* [WHAT YOU WILL DO] Go through the data below and copy each line where the word "backbone" occurs.

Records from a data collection
* * * * * * * * *

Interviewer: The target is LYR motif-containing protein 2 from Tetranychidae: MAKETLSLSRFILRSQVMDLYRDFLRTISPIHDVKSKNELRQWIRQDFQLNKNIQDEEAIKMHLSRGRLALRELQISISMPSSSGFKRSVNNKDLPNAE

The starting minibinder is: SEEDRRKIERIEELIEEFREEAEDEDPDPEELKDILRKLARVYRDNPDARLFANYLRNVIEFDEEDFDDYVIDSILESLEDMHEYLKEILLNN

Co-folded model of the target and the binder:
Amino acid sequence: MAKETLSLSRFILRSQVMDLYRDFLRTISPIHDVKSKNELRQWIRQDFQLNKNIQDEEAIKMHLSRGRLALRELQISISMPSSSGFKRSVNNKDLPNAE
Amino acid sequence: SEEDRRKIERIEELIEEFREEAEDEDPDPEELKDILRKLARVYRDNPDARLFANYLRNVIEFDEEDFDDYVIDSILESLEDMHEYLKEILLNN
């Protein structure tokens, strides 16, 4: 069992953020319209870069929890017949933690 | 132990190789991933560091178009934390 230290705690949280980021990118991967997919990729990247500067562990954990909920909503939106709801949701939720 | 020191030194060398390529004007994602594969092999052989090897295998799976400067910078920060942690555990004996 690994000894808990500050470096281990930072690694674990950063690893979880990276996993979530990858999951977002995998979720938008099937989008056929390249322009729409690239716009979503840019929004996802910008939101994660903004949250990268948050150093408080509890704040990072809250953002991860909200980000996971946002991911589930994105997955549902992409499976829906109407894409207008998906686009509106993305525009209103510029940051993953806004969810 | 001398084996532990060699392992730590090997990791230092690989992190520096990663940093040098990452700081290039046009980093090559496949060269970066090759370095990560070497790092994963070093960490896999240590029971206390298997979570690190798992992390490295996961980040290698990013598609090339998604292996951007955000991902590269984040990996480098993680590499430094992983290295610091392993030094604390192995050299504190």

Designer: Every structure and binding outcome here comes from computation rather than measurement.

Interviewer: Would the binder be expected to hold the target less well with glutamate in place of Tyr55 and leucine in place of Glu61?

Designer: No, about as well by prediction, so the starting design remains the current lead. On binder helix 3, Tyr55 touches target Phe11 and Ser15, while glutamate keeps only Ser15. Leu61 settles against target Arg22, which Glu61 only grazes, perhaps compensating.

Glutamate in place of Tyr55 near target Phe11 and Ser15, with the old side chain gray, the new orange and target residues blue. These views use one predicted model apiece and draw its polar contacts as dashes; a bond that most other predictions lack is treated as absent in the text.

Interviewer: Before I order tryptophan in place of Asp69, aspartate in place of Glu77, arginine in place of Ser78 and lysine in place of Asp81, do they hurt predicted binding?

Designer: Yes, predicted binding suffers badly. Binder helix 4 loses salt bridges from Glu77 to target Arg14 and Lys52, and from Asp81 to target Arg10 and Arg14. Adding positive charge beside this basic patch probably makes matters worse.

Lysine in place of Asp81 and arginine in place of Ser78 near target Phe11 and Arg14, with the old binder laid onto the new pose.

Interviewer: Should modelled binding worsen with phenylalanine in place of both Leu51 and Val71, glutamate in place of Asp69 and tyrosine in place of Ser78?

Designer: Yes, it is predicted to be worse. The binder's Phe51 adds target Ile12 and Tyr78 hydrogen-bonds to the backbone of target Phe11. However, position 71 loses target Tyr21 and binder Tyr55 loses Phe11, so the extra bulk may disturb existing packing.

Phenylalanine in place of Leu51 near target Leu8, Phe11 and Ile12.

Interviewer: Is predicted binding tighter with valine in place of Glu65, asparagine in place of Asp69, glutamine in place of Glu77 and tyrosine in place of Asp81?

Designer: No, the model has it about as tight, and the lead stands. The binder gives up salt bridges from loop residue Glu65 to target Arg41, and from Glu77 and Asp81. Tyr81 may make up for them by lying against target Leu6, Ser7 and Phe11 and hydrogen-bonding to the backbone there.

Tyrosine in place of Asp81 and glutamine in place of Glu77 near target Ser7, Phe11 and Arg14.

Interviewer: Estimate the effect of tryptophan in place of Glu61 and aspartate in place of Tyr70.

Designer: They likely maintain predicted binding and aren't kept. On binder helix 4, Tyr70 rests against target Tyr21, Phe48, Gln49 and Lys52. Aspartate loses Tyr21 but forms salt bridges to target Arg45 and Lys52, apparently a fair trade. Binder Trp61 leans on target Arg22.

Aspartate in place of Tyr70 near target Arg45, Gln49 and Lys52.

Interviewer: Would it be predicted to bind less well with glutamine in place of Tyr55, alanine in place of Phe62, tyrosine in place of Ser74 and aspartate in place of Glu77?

* * * * * * * * *

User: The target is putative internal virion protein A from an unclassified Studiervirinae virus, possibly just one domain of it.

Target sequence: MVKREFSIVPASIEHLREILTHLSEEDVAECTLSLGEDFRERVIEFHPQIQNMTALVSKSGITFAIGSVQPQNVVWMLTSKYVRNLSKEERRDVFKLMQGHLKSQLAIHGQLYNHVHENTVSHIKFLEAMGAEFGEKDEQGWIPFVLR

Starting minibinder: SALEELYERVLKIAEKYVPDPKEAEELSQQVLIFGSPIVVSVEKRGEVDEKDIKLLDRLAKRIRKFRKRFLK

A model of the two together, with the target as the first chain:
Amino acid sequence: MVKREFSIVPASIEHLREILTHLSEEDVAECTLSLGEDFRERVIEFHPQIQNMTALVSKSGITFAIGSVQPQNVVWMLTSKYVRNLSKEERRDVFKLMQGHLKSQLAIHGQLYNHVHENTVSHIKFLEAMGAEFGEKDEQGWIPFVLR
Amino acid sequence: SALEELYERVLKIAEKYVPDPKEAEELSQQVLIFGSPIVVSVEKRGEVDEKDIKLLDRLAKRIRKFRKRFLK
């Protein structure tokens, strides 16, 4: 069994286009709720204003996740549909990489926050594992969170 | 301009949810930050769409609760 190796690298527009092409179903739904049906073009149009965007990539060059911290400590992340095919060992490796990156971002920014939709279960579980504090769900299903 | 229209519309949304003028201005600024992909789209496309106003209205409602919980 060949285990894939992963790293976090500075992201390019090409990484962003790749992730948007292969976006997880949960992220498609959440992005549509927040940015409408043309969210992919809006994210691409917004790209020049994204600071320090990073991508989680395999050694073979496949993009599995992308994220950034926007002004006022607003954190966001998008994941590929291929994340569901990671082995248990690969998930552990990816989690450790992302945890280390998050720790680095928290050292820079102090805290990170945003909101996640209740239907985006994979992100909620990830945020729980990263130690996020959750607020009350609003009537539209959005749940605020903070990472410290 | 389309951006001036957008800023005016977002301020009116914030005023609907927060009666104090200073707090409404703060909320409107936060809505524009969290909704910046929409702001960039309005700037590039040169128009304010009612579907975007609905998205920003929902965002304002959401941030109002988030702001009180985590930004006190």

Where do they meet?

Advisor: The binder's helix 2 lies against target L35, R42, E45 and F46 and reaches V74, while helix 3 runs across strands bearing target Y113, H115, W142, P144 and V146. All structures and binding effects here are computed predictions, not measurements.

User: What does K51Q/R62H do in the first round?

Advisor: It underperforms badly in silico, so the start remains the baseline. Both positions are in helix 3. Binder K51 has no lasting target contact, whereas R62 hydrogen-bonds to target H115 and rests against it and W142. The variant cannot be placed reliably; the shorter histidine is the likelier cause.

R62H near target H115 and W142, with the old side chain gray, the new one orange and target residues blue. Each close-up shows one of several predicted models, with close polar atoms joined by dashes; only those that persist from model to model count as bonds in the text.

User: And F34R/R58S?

* * * * * * * * *

* [TASK RESPONSE]
Designer: Yes, it is predicted to be worse. The binder's Phe51 adds target Ile12 and Tyr78 hydrogen-bonds to the backbone of target Phe11. However, position 71 loses target Tyr21 and binder Tyr55 loses Phe11, so the extra bulk may disturb existing packing.
Designer: No, the model has it about as tight, and the lead stands. The binder gives up salt bridges from loop residue Glu65 to target Arg41, and from Glu77 and Asp81. Tyr81 may make up for them by lying against target Leu6, Ser7 and Phe11 and hydrogen-bonding to the backbone there.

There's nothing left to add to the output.